__What is expected__. With the pictures omitted, repeat exactly the lines below starting with the line that has "The site centered" and going on through the line that has "Binder Val107 to".

(Record set begins)

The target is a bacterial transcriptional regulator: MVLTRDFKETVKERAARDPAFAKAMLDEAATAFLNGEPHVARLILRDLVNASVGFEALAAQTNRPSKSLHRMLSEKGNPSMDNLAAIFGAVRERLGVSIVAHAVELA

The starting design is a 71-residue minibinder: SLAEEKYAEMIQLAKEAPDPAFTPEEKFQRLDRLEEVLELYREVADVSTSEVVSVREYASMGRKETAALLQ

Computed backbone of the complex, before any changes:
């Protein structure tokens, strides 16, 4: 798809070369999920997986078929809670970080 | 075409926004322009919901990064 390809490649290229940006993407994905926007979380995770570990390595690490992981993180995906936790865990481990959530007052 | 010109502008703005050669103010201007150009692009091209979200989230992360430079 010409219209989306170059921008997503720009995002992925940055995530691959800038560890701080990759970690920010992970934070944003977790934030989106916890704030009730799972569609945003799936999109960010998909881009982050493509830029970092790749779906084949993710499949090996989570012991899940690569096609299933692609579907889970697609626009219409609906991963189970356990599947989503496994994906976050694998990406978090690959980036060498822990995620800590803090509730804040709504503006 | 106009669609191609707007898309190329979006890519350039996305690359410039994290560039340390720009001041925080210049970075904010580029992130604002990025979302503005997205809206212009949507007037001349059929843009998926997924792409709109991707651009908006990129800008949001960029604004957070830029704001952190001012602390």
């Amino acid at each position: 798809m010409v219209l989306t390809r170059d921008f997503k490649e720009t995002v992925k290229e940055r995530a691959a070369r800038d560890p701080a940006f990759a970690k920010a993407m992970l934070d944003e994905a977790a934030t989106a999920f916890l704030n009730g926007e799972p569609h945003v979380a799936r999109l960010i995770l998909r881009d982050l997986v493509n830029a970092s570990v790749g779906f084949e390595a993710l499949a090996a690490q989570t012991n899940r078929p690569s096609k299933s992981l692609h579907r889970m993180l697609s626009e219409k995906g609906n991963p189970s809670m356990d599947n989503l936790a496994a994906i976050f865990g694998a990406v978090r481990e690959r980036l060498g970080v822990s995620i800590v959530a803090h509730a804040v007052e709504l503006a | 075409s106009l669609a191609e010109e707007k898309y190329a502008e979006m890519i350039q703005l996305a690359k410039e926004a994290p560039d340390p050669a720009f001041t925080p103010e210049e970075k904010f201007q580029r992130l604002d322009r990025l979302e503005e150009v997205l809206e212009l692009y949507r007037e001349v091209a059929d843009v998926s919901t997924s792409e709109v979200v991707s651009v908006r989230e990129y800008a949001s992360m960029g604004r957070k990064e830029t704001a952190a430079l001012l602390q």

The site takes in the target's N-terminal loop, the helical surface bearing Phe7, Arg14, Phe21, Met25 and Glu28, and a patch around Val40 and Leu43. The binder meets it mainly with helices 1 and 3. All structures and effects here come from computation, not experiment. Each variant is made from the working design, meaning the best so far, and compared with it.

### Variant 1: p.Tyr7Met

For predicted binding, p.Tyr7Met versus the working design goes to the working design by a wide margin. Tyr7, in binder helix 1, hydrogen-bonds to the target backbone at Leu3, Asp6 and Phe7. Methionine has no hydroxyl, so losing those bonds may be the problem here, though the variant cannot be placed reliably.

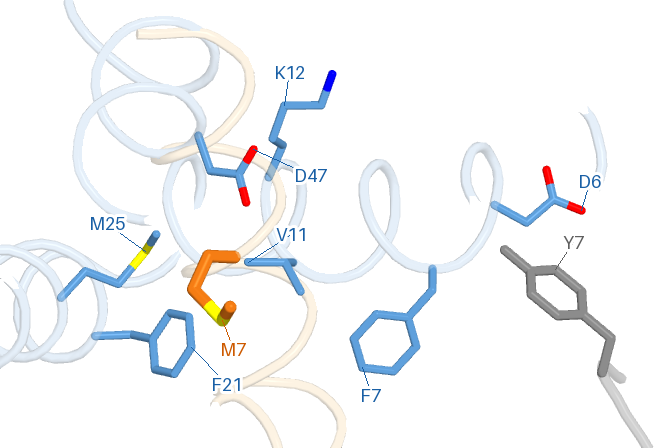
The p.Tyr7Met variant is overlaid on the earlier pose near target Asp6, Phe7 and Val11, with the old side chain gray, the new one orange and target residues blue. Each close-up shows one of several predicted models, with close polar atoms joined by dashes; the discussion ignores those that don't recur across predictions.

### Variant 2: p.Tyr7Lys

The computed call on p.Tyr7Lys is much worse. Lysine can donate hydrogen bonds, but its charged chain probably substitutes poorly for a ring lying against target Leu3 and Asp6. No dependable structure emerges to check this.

(Record set ends)
(Record set begins)

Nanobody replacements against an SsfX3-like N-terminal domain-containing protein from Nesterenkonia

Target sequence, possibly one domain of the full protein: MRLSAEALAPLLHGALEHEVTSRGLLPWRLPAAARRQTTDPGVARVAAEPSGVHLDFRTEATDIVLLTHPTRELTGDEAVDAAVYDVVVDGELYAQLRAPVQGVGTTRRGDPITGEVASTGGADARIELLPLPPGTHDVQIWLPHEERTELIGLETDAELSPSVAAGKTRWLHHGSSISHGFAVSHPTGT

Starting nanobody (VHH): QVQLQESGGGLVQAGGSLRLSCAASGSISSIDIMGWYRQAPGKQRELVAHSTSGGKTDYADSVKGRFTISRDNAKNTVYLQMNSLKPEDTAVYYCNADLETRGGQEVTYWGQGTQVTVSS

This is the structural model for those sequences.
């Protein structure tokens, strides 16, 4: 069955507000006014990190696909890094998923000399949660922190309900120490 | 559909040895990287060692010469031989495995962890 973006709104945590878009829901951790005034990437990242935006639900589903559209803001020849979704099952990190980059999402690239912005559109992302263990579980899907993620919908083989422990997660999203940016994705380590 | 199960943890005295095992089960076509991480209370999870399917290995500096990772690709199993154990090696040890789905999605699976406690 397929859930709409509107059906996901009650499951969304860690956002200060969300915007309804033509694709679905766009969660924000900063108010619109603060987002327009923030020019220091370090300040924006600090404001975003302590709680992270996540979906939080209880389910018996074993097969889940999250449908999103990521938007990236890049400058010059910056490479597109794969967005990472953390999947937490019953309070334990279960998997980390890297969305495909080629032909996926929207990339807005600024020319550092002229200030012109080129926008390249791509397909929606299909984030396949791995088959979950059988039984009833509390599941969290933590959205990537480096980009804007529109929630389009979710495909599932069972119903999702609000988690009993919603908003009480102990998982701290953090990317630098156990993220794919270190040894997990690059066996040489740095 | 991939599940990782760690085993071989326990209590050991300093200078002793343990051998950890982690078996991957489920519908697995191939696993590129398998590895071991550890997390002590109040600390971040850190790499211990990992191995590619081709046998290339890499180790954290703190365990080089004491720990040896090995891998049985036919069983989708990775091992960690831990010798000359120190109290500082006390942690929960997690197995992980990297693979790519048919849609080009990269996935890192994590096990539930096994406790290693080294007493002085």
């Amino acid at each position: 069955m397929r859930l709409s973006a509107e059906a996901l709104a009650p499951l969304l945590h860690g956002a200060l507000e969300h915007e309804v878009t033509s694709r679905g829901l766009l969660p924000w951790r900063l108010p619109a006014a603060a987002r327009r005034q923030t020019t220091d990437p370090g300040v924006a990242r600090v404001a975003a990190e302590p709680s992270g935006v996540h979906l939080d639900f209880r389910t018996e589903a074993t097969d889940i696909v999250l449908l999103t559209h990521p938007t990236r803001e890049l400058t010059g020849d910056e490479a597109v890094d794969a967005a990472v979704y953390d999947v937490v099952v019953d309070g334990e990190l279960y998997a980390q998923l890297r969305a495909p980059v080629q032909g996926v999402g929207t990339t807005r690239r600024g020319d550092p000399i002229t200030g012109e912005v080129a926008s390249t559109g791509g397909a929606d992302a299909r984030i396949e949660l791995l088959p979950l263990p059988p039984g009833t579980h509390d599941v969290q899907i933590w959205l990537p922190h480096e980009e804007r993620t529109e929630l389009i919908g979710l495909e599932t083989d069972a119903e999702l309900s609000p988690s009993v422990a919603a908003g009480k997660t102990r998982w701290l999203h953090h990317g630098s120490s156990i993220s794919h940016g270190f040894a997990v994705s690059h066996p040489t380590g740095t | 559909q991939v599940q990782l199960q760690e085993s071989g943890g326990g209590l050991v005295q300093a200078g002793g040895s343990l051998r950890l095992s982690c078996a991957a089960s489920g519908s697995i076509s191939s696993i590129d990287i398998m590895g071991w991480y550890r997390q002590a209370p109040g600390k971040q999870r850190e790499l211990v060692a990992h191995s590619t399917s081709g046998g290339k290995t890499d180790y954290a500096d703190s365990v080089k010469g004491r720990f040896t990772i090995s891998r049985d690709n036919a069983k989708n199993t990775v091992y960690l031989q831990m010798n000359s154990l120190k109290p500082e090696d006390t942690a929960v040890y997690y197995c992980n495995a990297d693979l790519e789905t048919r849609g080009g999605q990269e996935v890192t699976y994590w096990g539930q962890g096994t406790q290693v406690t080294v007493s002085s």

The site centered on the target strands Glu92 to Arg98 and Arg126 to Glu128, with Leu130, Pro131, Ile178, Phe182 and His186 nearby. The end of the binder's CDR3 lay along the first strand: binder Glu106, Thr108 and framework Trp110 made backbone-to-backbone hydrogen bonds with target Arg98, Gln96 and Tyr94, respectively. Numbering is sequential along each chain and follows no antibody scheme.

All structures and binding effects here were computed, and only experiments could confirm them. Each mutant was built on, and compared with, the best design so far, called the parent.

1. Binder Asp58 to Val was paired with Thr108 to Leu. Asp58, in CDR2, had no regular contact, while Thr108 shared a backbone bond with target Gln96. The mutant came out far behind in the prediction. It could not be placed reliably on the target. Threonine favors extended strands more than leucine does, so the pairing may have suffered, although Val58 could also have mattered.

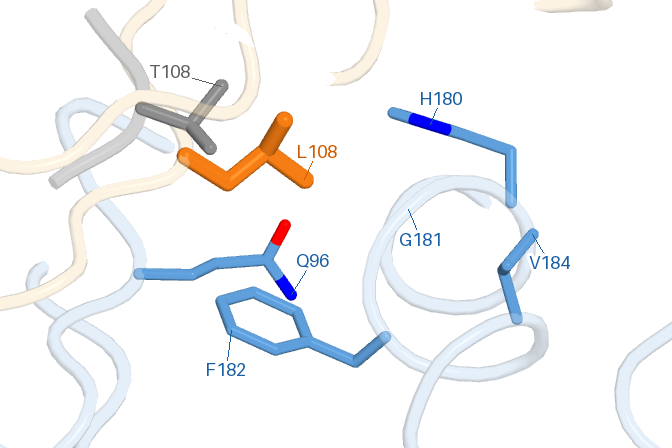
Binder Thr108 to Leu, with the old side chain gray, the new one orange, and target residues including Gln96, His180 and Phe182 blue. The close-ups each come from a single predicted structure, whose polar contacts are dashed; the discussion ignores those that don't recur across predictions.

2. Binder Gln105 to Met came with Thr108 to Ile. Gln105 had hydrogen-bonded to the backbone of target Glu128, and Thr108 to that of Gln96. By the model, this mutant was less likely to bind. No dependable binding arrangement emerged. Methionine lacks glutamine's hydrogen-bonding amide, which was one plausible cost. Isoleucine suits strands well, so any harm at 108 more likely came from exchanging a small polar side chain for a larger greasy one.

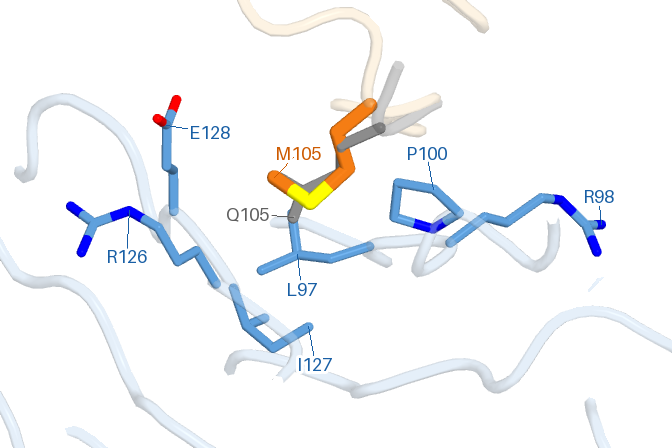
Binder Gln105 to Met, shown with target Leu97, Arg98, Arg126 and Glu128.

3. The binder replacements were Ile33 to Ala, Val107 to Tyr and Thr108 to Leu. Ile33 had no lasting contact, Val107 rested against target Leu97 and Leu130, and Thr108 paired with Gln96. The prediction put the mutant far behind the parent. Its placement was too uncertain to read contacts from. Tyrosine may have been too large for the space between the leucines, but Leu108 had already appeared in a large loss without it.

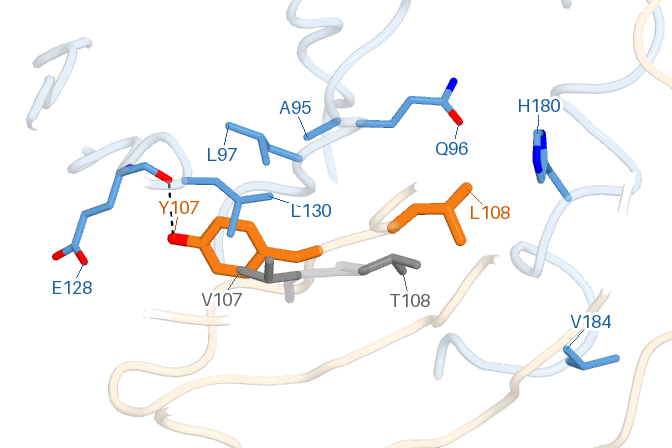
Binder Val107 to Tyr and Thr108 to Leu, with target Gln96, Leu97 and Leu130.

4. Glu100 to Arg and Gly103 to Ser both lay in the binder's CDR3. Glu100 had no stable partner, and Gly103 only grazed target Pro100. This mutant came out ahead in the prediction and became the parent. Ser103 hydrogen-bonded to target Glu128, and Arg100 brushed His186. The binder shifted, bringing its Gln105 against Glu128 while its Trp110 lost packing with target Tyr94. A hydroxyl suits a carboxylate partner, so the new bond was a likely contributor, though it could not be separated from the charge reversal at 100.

(Record set ends)

__Written answer__.
The site centered on the target strands Glu92 to Arg98 and Arg126 to Glu128, with Leu130, Pro131, Ile178, Phe182 and His186 nearby. The end of the binder's CDR3 lay along the first strand: binder Glu106, Thr108 and framework Trp110 made backbone-to-backbone hydrogen bonds with target Arg98, Gln96 and Tyr94, respectively. Numbering is sequential along each chain and follows no antibody scheme.

All structures and binding effects here were computed, and only experiments could confirm them. Each mutant was built on, and compared with, the best design so far, called the parent.

1. Binder Asp58 to Val was paired with Thr108 to Leu. Asp58, in CDR2, had no regular contact, while Thr108 shared a backbone bond with target Gln96. The mutant came out far behind in the prediction. It could not be placed reliably on the target. Threonine favors extended strands more than leucine does, so the pairing may have suffered, although Val58 could also have mattered.

Binder Thr108 to Leu, with the old side chain gray, the new one orange, and target residues including Gln96, His180 and Phe182 blue. The close-ups each come from a single predicted structure, whose polar contacts are dashed; the discussion ignores those that don't recur across predictions.

2. Binder Gln105 to Met came with Thr108 to Ile. Gln105 had hydrogen-bonded to the backbone of target Glu128, and Thr108 to that of Gln96. By the model, this mutant was less likely to bind. No dependable binding arrangement emerged. Methionine lacks glutamine's hydrogen-bonding amide, which was one plausible cost. Isoleucine suits strands well, so any harm at 108 more likely came from exchanging a small polar side chain for a larger greasy one.

Binder Gln105 to Met, shown with target Leu97, Arg98, Arg126 and Glu128.

3. The binder replacements were Ile33 to Ala, Val107 to Tyr and Thr108 to Leu. Ile33 had no lasting contact, Val107 rested against target Leu97 and Leu130, and Thr108 paired with Gln96. The prediction put the mutant far behind the parent. Its placement was too uncertain to read contacts from. Tyrosine may have been too large for the space between the leucines, but Leu108 had already appeared in a large loss without it.

Binder Val107 to Tyr and Thr108 to Leu, with target Gln96, Leu97 and Leu130.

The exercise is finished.